Read the Can, WD40 repels water! The problem with WD40 is apparently it contains silicone (it is after all a petrolium based product) this CAN cause fish-eyes if any residue remains on the wood where a clear finish is to be applied. Try Carnauba wax and buff it in. DB
Has anyone used Renaissance Wax?
@egates07 wrote "what do we get when we mix hydrogen and air? H2O of course". This is incorrect. Hydrogen is a diatomic gas and CANNOT combine with oxygen (another diatomic gas) without a lot of energy. Combining the two at normal pressure/temperature will never result in H20. Rust formation requires a relative humidity of at least 50%. Check out http://corrosion-doctors.org/Experiments/rust-chemistry.htm for details as to how rust REALLY forms.
I use Meguires automotive products. If the rust is light, Meguires Cleaner Wax works well. If the rust is heavy use a Medium Cut Polishing Compound, then the wax. It protects and also makes the table slick.
My tools are in my garages in NJ and in ME. I have found that a cover of an old blanket or even a rubber matting. Keep the moisture from dropping on the surfaces and you will have much less trouble with rust.

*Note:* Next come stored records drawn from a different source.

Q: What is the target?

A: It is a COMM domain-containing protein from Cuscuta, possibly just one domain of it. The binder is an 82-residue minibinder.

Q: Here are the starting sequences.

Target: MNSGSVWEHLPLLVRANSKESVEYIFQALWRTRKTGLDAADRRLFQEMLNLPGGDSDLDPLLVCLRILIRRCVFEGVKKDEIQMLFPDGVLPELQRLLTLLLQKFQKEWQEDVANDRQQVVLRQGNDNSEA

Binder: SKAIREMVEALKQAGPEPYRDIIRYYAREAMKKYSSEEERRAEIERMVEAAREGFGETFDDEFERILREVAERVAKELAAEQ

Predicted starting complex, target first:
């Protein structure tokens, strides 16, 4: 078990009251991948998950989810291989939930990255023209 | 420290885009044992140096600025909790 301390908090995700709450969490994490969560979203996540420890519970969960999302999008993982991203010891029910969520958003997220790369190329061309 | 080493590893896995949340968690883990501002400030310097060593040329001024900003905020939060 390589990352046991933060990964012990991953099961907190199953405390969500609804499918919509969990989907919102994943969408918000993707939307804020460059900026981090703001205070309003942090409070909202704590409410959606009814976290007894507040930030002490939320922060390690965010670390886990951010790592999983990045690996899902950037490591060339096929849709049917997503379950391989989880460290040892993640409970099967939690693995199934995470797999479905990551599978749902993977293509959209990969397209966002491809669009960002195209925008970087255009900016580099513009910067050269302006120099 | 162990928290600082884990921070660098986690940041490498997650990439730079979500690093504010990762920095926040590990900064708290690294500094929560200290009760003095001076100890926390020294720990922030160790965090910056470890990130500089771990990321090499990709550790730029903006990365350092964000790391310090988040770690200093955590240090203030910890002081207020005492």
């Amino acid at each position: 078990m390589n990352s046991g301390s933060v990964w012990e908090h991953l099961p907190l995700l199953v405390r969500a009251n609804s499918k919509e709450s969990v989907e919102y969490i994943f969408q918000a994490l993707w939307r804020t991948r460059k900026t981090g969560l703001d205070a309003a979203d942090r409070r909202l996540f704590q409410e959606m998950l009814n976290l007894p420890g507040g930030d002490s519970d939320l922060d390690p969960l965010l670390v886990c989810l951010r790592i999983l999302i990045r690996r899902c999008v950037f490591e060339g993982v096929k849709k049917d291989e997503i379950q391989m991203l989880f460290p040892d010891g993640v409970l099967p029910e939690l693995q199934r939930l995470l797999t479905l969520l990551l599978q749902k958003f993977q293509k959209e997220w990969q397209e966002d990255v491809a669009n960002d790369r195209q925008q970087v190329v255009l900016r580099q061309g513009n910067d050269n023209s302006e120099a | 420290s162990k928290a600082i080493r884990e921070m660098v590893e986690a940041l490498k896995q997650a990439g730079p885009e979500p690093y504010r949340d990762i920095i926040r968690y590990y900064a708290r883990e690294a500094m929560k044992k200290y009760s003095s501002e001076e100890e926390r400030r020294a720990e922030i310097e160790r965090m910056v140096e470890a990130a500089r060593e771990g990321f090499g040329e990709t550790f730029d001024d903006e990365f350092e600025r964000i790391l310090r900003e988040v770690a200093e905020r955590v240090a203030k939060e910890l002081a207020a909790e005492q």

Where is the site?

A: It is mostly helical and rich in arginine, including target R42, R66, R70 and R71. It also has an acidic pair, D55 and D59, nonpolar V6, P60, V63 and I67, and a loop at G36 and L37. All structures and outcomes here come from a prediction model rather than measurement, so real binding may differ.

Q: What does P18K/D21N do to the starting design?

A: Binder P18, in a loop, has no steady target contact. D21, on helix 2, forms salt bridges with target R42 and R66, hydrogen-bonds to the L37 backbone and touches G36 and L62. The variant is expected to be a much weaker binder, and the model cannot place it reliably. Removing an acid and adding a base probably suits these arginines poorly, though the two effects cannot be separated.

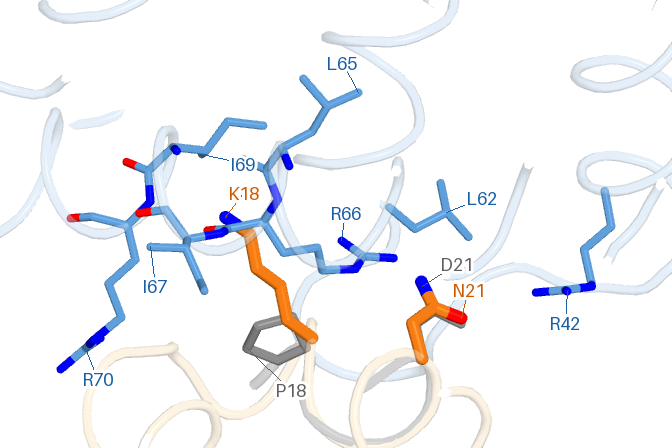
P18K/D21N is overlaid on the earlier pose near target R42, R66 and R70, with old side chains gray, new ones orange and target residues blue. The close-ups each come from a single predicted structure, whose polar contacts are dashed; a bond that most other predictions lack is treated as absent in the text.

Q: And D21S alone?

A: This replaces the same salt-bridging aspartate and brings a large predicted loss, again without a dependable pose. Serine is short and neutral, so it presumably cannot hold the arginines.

you can scrape a lot of rust dust off with a razor blade, you use to remove paint off glass no sludge or nasty slurry just rust dust
My recent move from Colorado to Florida taught me about the need for rust mitigation very quickly. After using the WD40 and green scotch brite pad method to remove the rust. I then turned to the local boaters for suggestions about long term care. West Marine Corrosion Block is the trick. I have been using it for a year now and everything still looks great.

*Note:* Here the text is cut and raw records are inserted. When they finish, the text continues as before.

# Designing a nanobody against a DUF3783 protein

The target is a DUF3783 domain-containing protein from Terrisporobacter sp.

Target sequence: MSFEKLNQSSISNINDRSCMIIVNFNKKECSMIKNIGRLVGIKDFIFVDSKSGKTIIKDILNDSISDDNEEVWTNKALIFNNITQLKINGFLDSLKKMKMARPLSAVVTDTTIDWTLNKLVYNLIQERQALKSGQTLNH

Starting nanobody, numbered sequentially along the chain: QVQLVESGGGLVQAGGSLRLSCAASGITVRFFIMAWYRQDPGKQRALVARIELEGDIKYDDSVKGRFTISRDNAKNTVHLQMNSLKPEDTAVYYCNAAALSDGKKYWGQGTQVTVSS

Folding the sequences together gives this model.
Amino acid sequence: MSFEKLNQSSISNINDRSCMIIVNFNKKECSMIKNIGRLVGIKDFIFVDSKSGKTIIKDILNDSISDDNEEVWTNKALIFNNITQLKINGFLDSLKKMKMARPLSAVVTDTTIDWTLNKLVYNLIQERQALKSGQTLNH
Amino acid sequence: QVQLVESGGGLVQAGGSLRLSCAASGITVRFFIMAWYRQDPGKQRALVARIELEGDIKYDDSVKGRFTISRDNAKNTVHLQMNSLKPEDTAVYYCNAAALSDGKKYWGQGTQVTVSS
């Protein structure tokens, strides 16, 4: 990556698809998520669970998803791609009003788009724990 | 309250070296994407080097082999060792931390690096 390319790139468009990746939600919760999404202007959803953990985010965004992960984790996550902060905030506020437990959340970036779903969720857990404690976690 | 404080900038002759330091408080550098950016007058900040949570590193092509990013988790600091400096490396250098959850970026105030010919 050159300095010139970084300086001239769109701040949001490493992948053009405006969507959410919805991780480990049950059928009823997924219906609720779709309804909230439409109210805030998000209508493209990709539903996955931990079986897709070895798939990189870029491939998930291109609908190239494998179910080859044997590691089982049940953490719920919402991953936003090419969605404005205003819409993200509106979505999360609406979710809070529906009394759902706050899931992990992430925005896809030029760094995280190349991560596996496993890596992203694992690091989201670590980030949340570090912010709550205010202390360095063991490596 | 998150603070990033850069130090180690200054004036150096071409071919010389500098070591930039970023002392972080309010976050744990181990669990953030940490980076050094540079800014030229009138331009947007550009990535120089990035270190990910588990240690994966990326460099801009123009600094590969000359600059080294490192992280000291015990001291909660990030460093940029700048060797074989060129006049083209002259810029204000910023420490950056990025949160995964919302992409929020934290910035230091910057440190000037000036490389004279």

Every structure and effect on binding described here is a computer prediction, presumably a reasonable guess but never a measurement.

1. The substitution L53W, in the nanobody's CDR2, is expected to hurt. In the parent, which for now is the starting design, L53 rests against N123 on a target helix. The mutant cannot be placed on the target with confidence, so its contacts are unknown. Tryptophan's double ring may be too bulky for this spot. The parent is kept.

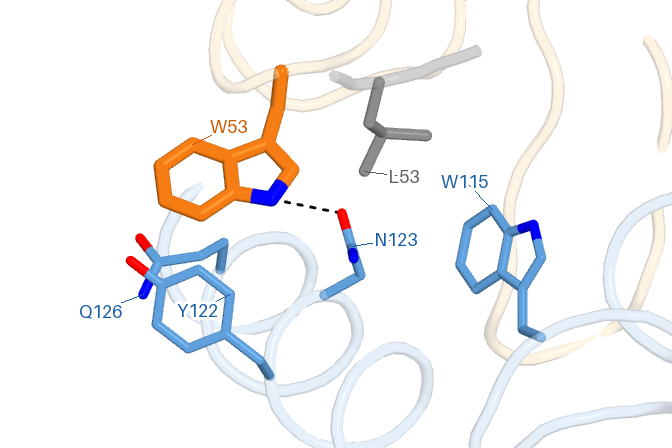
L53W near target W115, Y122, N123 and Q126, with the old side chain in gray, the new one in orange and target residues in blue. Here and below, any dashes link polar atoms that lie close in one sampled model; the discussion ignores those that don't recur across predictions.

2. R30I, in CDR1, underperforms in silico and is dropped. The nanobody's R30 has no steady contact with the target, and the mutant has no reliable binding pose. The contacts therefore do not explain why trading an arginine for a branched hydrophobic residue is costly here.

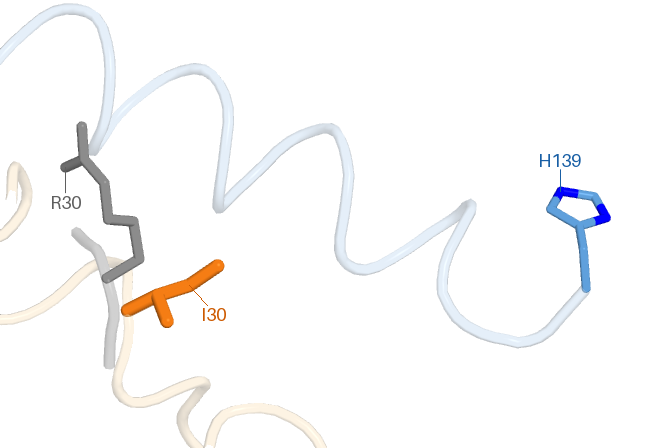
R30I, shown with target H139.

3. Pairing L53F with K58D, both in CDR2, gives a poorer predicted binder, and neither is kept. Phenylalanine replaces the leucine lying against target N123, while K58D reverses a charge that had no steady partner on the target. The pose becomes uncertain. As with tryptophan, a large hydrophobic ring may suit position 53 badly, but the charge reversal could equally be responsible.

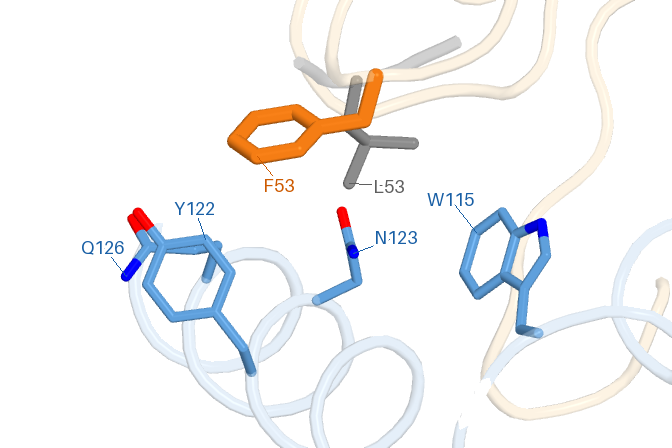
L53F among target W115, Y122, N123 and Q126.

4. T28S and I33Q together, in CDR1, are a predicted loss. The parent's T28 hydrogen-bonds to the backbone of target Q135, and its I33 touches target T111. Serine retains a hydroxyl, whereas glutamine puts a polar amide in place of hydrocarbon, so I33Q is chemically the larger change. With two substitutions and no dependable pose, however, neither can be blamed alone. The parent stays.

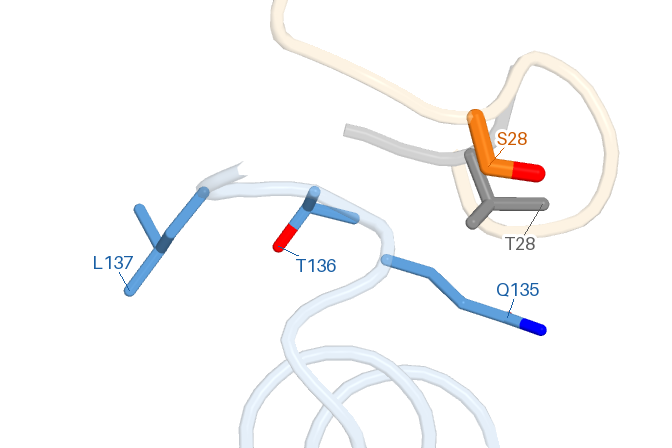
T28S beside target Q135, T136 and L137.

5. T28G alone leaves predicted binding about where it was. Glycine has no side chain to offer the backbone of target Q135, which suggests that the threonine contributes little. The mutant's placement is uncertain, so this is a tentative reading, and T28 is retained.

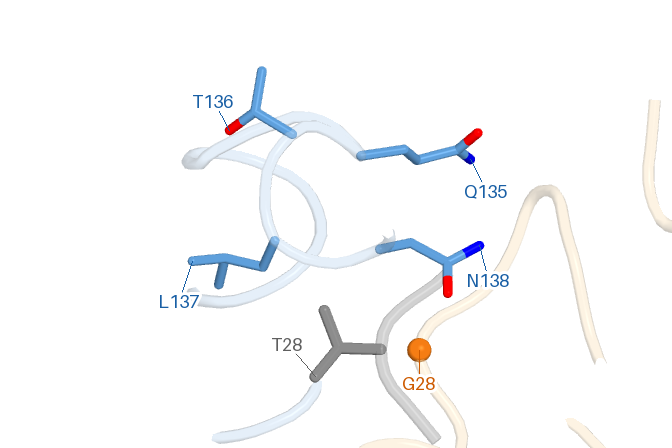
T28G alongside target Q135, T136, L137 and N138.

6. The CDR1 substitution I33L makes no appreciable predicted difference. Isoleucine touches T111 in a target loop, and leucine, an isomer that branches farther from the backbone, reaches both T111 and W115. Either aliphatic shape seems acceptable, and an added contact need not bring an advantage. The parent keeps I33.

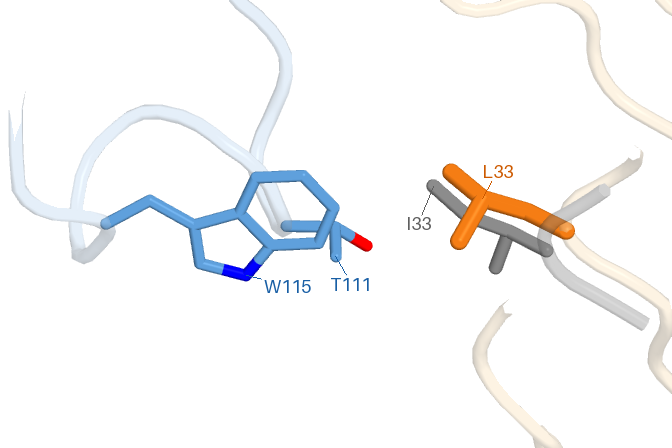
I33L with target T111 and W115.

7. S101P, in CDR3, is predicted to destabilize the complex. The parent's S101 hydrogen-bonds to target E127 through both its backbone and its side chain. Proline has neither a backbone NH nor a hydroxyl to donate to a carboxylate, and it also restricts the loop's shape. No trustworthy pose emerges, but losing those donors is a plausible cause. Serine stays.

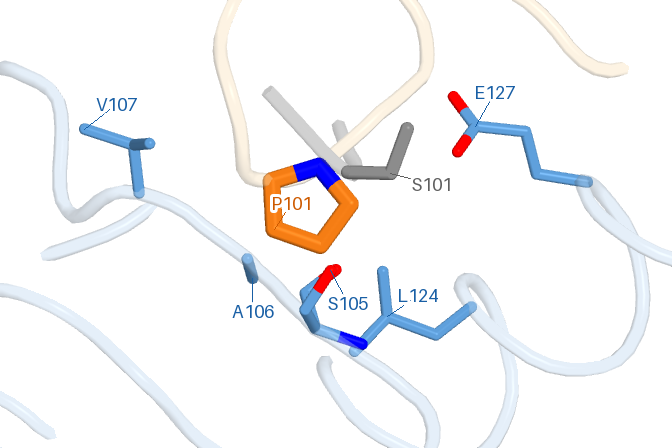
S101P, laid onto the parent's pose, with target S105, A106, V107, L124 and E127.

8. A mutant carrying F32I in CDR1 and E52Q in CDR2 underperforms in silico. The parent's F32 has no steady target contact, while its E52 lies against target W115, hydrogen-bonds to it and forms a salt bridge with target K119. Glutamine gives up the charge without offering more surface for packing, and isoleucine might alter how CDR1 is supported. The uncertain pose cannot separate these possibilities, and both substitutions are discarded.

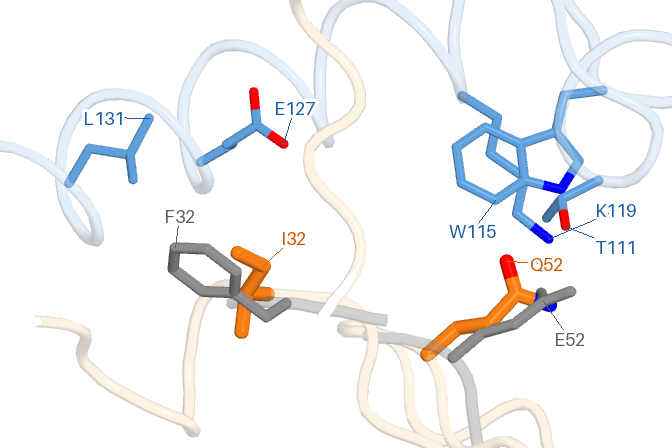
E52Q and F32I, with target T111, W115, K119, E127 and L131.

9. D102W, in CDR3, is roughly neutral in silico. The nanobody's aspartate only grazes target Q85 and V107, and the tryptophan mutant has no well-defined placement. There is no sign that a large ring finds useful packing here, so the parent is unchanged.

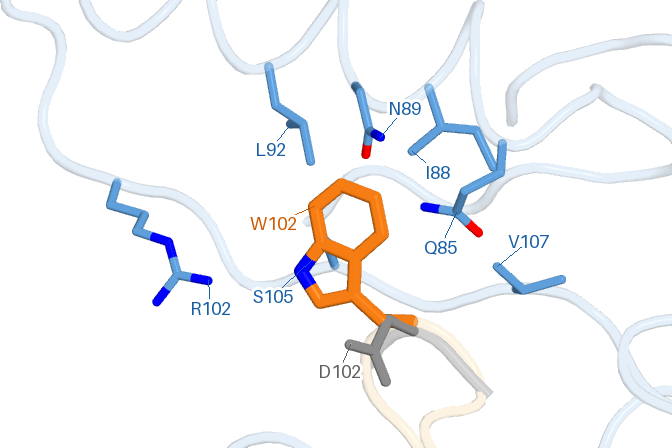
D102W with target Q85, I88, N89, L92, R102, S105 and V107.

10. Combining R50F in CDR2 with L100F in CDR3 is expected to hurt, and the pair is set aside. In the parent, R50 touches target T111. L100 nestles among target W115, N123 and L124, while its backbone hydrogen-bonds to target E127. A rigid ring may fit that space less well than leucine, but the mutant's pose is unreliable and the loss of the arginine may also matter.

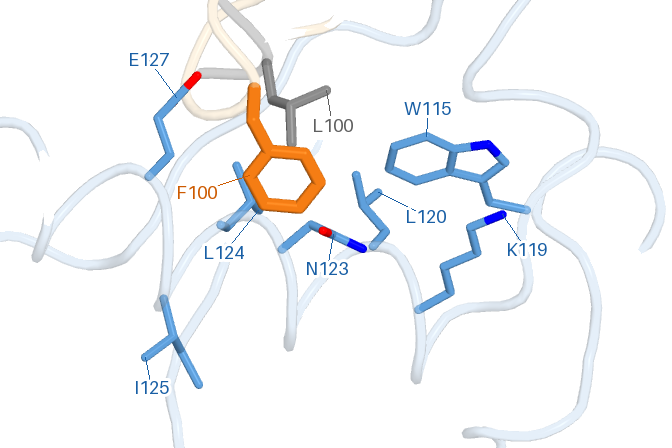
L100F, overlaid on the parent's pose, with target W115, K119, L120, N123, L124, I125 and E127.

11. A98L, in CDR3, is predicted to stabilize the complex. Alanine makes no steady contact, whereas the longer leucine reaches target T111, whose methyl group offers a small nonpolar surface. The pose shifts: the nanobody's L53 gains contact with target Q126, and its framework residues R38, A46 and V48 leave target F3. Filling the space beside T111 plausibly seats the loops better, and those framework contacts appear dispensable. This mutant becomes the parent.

Been using Johnsons paste wax for years now, just wipe on a thin coat and leave it.
One winter the temperature jumped up from freezing to 60 degrees F and all my cast iron tops were sweating. That time I used Boeshield T-9 and let it dry. Saved everythibng from even the slightest rust.
At Woodcraft--new name--http://www.woodcraft.com/Product/124627/Bostik-TopCote-Aerosol-10-34-oz.aspx
Although WD40 is a great lubricant, it should never be used to inhibit or prevent rust. Check the ingredients and you'll find it contains hydrogen and what do we get when we mix hydrogen and air? H2O of course. when that comes in contact with bare steel such as a saw blade, you get FeO2 otherwise known as rust. Try spraying a light coat on a saw blade and leave it where it's exposed to regular unconditioned air over night. The next morning you should see a light coating of surface rust.
I use Gun Blue on my tools and it works quite well; and I like the dark finish...
A couple years ago I was restoring a bunch of old planes. I bought a couple gallons of Evapo-Rust and put the plane parts in a bath for a day or two. Then polished off the scale with steel wool or a dremel tool brass brush. Nice look and doesn't remove all the patina.
I never much cared for T9. It didn't seem to protect all that well and made my saw table a bit sticky. I recently read about CRC's 3-36 Multi-Purpose Lubricany and Corrosion Inhibitor and I've become a believer. Spray it on, rub it around so every things is wetted, and let it dry.
Good luck finding anywhere to buy Top Saver! As far as I could determine, there is only one company that sells the product in a separate bottle and they have not had any available for the last two months. You can find kits that contain Top Saver, but then you have to buy other products that come with the kit. Top Saver works great, I would love to be able to buy more and hope that maybe someone out there knows where it is available!
I've been using paste wax for years, it has served me well.
Whenever I get rust on my 66 year old cast iron table saw top I use WD-40 & a piece of fine grit (300) emery paper. It leaves a fine protection on my saw when I'm done.
I seal my cast iron tables with flore paste wax.